A lingering effect of the way things used to be is low fertility across the population, caused by some mixture of chemicals, diet, medications, intentional blocking of fertility, and other causes.  In the new world women who can’t produce children are unwomen, sent to labor camps to live short miserable lives.  Lower class women, at least.  Upper class women may be assigned handmaids who, inspired by the tale of Jacob’s handmaiden in the Bible, may act as a pregnancy proxy for an infertile wife (according to the dictates of Gilead, no man is infertile, it is always the wife).

Offred is a handmaid, assigned to a military officer.  The rise of Gilead is recent enough that she had had a family before the change, a family that was torn apart as Gilead declared second marriages void.  Even her name has been taken–“Offred” is not the name that she had before, but is derived from the man she is beholden to, as in “of Fred”.  She is watched very carefully, as she is considered a valuable vessel, and she is protected from everything, even herself–her room has shatter-proof glass in the windows, the ceiling fan removed, and the knives in the kitchen are locked away.  Every month when she’s ovulating, she performs her duty in order to become pregnant, and time is running out before she is declared an unwoman.

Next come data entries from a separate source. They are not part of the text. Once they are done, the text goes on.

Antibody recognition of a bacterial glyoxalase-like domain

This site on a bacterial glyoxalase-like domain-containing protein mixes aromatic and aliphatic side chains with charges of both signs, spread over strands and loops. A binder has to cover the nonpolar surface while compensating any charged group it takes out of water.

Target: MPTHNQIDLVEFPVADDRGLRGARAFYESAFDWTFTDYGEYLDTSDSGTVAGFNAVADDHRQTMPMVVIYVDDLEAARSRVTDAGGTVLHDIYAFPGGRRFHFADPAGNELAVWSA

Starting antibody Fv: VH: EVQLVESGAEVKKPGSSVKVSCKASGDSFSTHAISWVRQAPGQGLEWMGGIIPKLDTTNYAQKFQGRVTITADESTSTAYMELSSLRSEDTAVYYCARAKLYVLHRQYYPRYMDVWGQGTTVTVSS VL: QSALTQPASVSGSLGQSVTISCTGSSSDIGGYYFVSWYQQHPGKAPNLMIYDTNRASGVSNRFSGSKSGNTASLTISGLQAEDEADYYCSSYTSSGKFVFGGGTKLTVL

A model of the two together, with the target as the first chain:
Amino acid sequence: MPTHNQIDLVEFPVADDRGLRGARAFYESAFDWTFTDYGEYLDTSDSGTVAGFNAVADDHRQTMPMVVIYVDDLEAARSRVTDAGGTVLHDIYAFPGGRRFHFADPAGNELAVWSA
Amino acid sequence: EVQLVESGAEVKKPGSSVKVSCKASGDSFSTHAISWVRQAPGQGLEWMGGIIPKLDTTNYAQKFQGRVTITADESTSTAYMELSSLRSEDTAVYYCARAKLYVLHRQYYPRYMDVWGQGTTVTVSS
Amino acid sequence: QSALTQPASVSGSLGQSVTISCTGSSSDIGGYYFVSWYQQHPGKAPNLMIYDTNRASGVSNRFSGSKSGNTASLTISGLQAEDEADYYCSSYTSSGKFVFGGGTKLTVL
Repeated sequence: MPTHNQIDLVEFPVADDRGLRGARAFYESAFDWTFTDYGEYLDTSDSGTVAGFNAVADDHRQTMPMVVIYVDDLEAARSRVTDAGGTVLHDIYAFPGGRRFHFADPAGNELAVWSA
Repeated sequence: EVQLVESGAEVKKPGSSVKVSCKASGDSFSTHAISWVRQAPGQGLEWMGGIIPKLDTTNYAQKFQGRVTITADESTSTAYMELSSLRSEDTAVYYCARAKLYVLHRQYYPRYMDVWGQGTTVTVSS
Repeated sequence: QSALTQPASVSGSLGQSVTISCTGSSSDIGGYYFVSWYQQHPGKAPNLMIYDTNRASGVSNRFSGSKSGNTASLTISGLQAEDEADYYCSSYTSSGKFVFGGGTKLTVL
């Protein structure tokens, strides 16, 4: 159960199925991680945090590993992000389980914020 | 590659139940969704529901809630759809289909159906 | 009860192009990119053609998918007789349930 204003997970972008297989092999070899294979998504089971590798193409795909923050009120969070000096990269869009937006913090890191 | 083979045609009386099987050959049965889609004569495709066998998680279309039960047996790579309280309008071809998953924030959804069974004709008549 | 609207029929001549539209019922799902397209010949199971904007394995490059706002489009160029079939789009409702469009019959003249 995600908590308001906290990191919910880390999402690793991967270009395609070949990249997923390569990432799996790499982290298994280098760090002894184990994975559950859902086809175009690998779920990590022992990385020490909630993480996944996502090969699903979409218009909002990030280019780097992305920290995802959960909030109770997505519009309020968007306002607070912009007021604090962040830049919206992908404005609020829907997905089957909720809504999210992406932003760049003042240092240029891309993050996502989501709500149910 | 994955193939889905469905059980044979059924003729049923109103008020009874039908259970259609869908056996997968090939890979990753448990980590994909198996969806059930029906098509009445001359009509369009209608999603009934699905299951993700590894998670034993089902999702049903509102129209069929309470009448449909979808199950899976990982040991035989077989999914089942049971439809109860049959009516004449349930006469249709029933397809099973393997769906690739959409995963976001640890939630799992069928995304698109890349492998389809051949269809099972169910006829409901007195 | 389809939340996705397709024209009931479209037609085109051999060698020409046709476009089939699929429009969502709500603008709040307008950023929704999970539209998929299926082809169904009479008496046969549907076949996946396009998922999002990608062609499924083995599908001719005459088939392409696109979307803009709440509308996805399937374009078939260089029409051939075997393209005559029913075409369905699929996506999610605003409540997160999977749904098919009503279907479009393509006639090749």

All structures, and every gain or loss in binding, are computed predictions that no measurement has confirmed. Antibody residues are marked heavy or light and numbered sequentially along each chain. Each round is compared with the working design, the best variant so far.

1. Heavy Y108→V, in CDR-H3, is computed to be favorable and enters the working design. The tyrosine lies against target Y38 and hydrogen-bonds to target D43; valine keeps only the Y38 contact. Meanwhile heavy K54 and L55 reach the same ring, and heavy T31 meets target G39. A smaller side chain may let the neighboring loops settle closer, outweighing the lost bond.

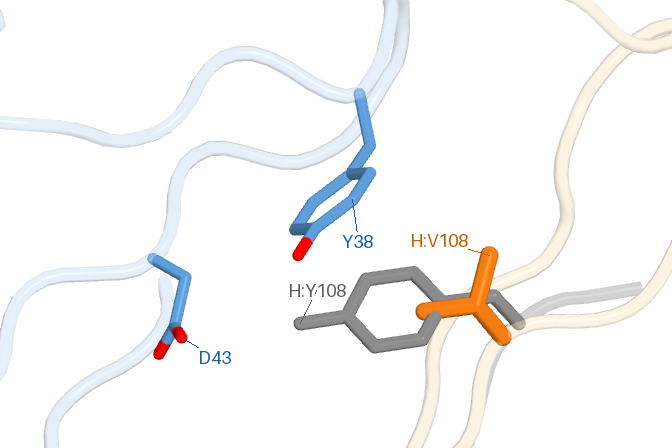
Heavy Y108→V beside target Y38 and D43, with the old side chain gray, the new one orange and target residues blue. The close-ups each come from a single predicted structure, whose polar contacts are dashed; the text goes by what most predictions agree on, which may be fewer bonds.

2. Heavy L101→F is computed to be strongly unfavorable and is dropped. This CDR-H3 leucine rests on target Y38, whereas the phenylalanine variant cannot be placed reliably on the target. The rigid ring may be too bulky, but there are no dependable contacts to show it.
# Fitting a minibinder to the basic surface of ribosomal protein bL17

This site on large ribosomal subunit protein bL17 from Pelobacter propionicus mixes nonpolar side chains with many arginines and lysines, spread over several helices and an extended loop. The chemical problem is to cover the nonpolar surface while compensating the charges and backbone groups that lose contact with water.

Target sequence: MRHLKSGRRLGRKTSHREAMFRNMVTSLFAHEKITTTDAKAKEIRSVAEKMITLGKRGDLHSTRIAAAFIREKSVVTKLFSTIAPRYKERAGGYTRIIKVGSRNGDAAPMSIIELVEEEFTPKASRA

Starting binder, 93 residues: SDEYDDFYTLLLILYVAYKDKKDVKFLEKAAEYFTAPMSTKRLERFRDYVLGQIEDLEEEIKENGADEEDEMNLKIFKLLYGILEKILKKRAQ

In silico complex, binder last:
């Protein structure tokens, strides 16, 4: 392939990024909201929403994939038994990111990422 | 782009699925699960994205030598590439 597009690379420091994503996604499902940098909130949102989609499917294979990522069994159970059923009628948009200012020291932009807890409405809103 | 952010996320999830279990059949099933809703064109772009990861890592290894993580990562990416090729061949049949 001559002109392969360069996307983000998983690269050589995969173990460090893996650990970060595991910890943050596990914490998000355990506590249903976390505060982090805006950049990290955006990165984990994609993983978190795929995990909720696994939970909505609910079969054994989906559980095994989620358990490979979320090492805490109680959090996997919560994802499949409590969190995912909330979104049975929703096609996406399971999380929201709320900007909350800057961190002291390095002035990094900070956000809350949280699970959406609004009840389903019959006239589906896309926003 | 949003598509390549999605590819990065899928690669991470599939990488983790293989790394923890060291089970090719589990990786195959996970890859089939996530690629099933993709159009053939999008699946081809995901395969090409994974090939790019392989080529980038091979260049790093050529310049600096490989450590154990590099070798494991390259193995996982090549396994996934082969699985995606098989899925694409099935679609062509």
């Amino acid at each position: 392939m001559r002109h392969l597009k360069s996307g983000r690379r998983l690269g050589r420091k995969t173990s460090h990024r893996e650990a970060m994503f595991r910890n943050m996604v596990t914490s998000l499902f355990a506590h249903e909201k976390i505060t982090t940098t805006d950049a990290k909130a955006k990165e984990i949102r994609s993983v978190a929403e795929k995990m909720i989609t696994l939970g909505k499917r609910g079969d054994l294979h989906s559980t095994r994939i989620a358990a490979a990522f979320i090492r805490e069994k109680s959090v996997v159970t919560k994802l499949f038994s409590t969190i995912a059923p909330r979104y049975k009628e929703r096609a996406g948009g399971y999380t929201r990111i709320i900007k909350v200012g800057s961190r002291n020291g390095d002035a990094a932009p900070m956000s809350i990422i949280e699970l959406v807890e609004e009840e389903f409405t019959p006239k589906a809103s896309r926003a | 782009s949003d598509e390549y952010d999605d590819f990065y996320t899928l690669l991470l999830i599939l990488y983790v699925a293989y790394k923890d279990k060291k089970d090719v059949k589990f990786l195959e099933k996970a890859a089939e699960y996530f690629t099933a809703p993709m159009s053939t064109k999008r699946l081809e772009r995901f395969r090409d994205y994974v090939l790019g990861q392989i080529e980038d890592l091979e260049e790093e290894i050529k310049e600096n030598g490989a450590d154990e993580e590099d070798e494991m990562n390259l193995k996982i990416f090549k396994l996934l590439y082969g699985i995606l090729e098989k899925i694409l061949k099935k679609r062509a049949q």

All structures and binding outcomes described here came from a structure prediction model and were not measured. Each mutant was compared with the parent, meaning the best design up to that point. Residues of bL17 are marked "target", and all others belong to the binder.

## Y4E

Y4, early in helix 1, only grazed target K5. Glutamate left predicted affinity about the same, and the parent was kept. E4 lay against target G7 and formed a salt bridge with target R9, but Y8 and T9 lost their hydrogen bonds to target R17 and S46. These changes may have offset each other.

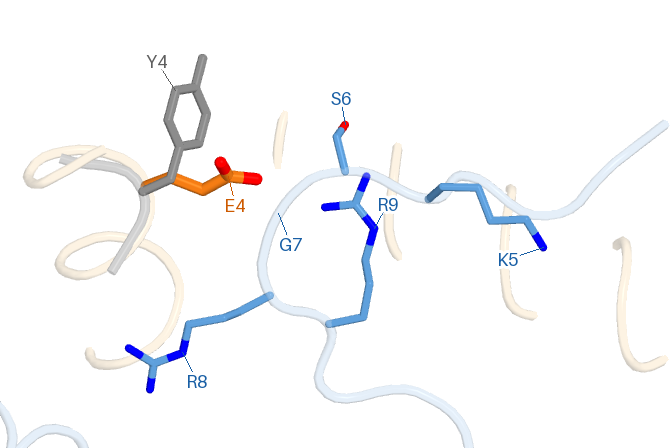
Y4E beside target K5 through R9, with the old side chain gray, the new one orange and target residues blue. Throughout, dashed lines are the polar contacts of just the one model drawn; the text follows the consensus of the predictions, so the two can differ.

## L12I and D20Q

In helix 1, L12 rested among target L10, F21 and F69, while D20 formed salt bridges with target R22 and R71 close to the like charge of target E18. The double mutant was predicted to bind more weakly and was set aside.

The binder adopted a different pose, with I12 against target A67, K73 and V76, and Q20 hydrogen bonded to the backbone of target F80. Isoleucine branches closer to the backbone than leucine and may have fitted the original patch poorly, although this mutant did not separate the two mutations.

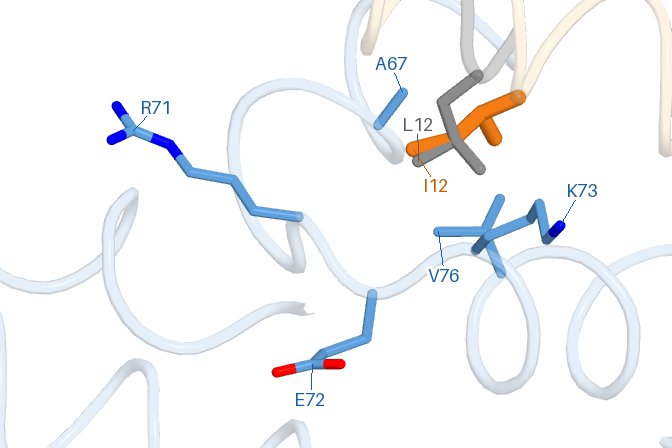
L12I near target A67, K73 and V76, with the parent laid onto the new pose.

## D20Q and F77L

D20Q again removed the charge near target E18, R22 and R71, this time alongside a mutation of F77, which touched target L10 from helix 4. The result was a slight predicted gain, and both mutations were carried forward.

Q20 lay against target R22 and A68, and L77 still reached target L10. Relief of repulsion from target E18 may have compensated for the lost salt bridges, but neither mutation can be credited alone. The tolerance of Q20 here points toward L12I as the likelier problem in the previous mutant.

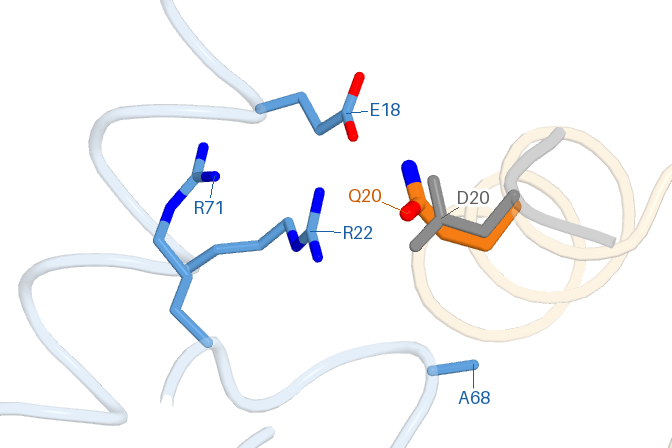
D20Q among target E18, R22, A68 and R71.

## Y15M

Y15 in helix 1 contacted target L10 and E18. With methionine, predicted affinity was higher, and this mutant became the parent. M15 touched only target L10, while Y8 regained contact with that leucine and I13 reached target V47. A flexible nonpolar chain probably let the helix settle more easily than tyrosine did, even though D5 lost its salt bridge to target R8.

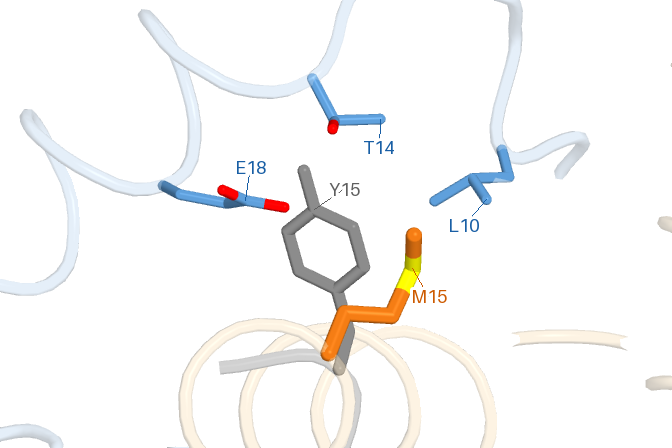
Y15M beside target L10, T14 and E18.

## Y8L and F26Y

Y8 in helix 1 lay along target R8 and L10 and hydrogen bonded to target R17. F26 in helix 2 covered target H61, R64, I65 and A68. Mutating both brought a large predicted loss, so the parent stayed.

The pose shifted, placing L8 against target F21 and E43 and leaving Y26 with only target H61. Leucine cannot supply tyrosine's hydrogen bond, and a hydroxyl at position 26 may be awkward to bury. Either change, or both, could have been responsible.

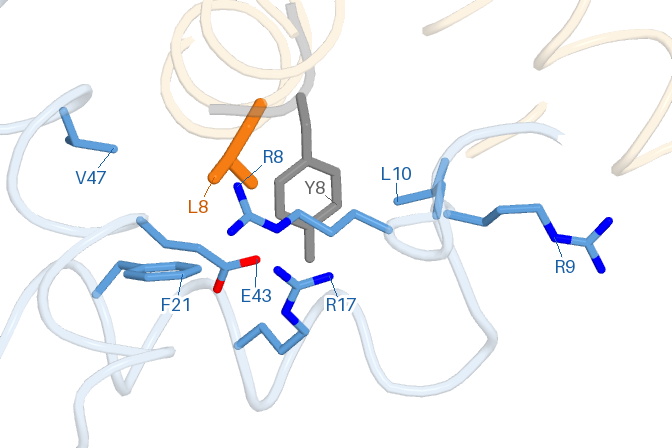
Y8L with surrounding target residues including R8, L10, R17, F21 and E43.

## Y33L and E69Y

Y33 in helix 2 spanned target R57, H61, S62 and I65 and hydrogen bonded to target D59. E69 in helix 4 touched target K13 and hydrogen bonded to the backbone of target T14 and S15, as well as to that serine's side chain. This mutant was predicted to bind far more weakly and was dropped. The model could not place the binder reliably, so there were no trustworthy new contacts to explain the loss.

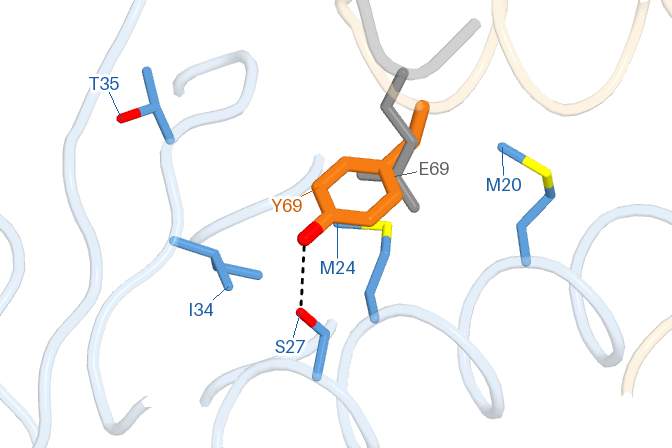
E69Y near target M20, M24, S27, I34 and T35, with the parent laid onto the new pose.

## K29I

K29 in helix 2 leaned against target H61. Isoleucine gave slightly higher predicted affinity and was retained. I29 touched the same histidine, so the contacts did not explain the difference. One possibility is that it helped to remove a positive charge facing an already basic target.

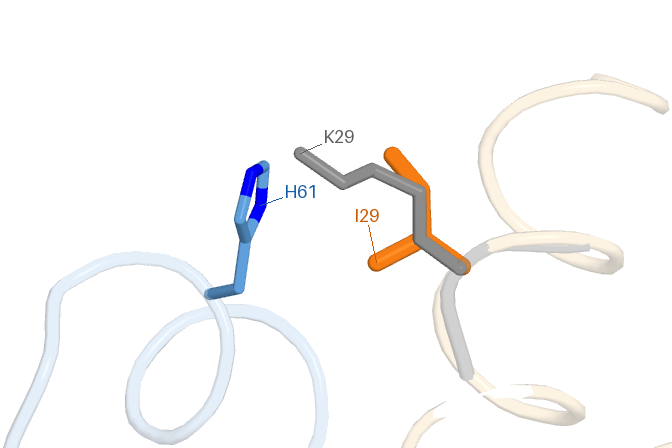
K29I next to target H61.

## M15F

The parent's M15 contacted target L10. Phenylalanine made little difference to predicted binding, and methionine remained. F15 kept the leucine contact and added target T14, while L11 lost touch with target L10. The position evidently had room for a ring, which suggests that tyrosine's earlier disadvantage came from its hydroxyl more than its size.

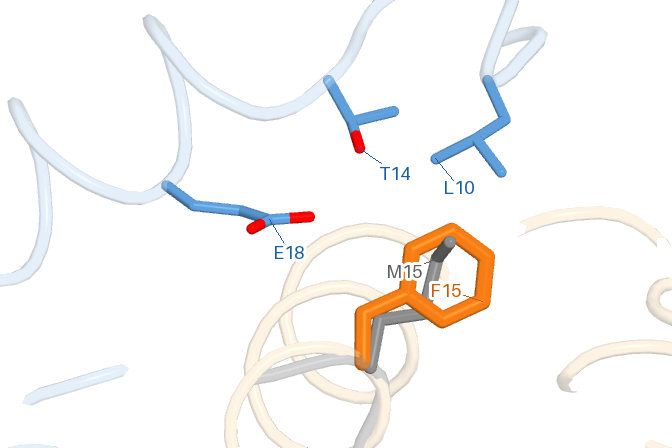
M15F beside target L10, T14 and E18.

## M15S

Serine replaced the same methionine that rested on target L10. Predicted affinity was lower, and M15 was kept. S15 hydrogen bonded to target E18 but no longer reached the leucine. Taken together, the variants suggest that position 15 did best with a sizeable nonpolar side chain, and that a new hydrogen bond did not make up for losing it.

In the prologue to the book, in the copy of the book that I read, Atwood talks about some of the narrative choices she made.  When she decided to write a dystopia, she decided to do it without predicting any future technology, so nothing in the book is anything that wasn’t possible with technology at the time the book was written.  This sets it apart from stories like 1984, which depends on the possibility of thought control, or The Hunger Games, which uses various future technologies.

Another thing that sets it apart was that Atwood wanted to base the theocracy of Gilead on actual scripture, and to base all the things people do to each other on actual things from history.  This gives it a very different feel from many dystopias, because it feels like it could be just around the corner.  The book was published more than thirty years ago, but I’m not surprised that it has become a recent show, because many of the concerns and issues at the root of this book are still concerns today–especially with too many members of the US government passing laws based in theocracy.  Despite the separation of church and state inherent in the founding of the country, there are those who cling to the Puritan roots of that more than the word of the Constitution.

The Handmaid’s Tale is a chilling cautionary tale about where we could end up if we are complacent in the face of the rise of fascism.  I can’t recommend the book enough–it is a dark read, so brace yourself.  It is very well written, chilling, poetic, and moving.  I don’t have Hulu but I’d like to pick up the show when I can, perhaps if it comes out in a box set.